La libertad de enseñanza se reguló en el Decreto de 21 de octubre de 1868. En la disposición se establecía que el Estado carecía de autoridad para condenar las teorías científicas y debía dejarse a los profesores en libertad para exponer y discutir lo que pensasen. También, debían ser libres para elegir métodos de enseñanza y libros de textos, así como para elaborar sus programas educativos. Estas disposiciones consagraban la libertad de cátedra. También, se ratificaba la libertad absoluta para crear centros educativos, sin limitación alguna; de hecho, la Constitución de 1869 establecía en su artículo 24 que todo español podría fundar y mantener establecimientos de instrucción o educación sin previa licencia, salvo la inspección de la autoridad competente por razones de higiene y moralidad. La libertad llegaba a los alumnos de centros públicos y privados, sometiéndoles a ambos a unos mismos exámenes y tribunales. Es importante, por otro lado, la aplicación de la libertad a algo que nos parece muy moderno. Nos referimos a la duración de los estudios, de manera que no podía ser igual para “capacidades desiguales”, es decir, que había que entender que existían alumnos que necesitaban más tiempo para aprender.

Aunque hubo un claro interés en el Sexenio por elaborar una nueva ley general de educación, basada en los principios progresistas y democráticos del liberalismo, no terminó de cuajar, seguramente por la fuerte inestabilidad política, generada por muchos factores.
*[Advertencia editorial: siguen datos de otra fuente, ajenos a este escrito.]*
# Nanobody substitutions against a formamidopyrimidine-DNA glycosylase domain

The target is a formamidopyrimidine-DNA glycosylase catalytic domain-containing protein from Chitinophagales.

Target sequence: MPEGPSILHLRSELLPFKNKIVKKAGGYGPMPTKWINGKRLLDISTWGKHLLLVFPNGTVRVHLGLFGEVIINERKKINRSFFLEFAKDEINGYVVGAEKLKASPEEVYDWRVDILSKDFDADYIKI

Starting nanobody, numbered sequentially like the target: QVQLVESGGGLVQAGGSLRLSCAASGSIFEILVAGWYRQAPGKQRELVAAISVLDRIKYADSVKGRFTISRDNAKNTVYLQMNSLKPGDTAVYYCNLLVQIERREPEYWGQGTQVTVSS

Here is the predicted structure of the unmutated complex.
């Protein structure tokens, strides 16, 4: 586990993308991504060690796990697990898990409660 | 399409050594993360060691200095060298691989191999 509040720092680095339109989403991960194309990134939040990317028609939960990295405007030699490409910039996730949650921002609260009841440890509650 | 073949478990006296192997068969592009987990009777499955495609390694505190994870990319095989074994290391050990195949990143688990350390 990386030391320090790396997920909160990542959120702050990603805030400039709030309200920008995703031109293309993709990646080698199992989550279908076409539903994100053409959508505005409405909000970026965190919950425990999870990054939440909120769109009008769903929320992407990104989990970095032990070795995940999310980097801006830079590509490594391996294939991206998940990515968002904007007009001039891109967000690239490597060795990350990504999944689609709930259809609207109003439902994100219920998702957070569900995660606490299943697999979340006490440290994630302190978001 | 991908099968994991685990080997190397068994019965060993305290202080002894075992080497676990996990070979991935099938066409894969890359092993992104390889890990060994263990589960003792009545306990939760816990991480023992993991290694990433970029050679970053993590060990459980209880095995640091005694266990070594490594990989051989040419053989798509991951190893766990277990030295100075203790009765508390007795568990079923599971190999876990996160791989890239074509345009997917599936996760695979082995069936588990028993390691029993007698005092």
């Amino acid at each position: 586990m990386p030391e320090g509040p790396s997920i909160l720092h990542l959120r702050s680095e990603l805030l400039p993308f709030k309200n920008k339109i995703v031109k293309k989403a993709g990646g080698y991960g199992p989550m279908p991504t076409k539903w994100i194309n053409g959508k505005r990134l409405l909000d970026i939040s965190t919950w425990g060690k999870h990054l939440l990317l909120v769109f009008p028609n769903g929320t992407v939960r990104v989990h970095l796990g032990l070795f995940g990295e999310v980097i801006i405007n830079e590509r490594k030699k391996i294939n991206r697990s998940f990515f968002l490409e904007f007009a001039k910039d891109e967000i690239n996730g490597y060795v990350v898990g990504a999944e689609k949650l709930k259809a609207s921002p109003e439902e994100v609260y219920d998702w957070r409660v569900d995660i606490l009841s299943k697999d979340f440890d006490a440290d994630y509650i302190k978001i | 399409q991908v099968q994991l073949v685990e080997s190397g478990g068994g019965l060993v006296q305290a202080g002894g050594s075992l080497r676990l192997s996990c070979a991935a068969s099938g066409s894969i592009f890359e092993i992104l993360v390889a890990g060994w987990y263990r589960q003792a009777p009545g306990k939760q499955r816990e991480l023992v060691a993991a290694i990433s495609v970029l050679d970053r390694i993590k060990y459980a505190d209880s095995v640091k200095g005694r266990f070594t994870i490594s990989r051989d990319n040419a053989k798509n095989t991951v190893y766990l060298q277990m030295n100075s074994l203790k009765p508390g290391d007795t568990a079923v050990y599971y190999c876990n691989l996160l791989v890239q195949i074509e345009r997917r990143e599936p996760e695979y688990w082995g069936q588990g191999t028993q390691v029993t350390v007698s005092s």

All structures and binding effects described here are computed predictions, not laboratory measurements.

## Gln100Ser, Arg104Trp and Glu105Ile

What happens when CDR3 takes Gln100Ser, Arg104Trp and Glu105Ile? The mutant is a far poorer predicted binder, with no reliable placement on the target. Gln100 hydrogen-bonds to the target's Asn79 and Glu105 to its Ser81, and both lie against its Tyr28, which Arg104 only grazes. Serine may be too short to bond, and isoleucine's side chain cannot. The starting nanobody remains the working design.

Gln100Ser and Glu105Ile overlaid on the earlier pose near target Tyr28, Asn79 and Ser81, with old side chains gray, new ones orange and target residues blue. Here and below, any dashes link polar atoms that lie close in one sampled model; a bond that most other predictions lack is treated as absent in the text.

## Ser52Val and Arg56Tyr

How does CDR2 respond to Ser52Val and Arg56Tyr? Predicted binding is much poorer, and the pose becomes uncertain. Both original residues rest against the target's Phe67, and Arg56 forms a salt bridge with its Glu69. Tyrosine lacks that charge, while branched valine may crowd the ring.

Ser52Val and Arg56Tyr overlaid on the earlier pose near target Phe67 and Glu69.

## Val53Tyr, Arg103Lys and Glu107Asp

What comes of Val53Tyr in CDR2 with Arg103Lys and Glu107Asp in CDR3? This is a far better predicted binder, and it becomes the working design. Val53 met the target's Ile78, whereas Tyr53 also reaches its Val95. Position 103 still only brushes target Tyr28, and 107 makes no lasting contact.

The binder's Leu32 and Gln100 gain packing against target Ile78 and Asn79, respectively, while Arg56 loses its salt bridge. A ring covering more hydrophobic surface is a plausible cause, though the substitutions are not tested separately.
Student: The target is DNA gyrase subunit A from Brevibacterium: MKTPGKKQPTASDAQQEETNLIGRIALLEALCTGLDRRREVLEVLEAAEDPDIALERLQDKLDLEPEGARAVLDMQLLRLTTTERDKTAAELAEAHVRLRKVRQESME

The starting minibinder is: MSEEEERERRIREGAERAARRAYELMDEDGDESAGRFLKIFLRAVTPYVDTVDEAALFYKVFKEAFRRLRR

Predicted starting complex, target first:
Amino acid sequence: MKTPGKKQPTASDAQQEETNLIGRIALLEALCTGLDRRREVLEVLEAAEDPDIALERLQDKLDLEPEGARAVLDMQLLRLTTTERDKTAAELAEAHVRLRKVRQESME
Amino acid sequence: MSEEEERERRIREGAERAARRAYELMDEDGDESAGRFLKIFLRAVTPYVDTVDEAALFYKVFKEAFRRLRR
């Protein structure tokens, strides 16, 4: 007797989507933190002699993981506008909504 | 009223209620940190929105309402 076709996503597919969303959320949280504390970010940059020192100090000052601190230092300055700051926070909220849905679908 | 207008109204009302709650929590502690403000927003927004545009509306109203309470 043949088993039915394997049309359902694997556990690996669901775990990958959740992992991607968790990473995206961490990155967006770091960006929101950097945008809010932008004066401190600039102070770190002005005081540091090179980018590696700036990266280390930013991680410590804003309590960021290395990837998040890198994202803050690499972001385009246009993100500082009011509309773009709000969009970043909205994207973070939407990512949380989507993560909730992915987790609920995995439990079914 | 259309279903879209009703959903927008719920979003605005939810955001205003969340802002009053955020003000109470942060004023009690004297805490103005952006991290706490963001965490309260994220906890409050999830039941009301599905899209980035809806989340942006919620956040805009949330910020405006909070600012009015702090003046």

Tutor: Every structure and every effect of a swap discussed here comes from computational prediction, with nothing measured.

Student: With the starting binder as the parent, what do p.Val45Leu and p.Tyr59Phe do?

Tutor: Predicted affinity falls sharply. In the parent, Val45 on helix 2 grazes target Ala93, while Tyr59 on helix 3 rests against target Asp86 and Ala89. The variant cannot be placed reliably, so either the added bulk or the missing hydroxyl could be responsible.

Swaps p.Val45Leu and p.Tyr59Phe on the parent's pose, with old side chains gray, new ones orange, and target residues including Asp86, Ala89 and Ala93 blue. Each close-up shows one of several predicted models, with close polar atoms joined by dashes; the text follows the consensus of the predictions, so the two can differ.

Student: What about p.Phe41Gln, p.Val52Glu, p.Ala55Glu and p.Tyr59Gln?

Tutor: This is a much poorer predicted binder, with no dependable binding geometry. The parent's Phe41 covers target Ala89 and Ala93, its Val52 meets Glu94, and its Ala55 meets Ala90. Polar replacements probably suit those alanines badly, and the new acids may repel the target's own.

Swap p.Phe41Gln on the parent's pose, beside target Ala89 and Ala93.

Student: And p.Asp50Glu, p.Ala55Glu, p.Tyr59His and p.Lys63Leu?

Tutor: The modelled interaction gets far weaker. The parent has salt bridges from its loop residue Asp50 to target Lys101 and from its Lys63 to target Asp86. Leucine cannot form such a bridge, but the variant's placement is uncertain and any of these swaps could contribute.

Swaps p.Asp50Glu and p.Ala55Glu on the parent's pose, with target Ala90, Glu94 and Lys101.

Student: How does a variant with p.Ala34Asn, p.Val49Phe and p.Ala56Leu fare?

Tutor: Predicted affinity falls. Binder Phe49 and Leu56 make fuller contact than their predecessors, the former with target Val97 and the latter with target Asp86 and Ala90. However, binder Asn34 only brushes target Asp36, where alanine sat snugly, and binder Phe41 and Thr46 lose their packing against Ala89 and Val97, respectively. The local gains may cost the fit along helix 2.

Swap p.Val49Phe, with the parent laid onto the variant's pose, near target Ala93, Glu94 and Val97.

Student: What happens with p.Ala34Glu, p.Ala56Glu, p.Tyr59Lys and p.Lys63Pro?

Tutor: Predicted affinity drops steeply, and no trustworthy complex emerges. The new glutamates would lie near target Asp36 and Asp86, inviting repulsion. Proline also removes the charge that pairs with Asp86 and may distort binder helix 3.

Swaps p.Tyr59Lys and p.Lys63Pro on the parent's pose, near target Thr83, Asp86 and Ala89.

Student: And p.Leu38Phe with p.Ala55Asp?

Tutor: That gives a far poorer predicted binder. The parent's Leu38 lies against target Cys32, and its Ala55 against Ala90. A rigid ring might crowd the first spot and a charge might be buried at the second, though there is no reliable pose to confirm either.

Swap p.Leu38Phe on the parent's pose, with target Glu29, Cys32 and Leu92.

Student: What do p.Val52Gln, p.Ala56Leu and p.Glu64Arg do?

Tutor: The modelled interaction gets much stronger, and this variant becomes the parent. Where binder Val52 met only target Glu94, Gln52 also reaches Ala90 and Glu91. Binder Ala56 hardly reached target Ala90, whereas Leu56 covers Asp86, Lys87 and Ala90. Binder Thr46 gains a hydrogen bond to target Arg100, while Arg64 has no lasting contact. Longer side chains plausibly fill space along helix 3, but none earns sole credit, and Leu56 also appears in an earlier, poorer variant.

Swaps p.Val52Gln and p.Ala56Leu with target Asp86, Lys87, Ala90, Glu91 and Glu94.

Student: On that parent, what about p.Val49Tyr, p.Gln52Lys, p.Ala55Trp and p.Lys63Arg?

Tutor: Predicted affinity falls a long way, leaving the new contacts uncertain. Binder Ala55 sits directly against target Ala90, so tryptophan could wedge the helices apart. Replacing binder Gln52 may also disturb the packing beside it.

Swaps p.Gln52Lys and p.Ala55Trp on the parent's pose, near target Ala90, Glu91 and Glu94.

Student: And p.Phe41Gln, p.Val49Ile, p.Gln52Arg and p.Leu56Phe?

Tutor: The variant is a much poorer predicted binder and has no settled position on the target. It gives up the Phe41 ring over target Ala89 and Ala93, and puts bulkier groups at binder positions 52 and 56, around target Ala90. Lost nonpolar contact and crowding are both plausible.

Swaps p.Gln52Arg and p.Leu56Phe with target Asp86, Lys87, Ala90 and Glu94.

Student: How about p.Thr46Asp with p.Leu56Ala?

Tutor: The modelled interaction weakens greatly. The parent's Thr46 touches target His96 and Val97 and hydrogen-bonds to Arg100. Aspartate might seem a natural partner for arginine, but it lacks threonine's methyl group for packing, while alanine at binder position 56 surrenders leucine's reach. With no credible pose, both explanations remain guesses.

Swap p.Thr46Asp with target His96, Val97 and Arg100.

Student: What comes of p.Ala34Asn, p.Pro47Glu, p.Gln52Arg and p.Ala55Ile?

Sí se llevó a cabo una reforma en la enseñanza media, a través del Decreto de 25 de octubre de 1868, que reorganizó esta etapa educativa. Se modificó el plan de estudios, introduciendo novedades: promoción del castellano frente al latín en el bachillerato, materias nuevas como psicología, arte e historia de España, principios fundamentales del derecho, enseñanzas de agricultura y comercio, etc.

Las reformas introducidas en el Sexenio fueron muy matizadas y contrarrestadas en los inicios de la Restauración, cuando Cánovas estableció el nuevo sistema político. Pero en el último cuarto de siglo se vivió un intenso debate sobre la libertad de enseñanza, naciendo, como respuesta a la cerrazón gubernamental, la experiencia pedagógica más importante de nuestra historia contemporánea, la Institución Libre de Enseñanza.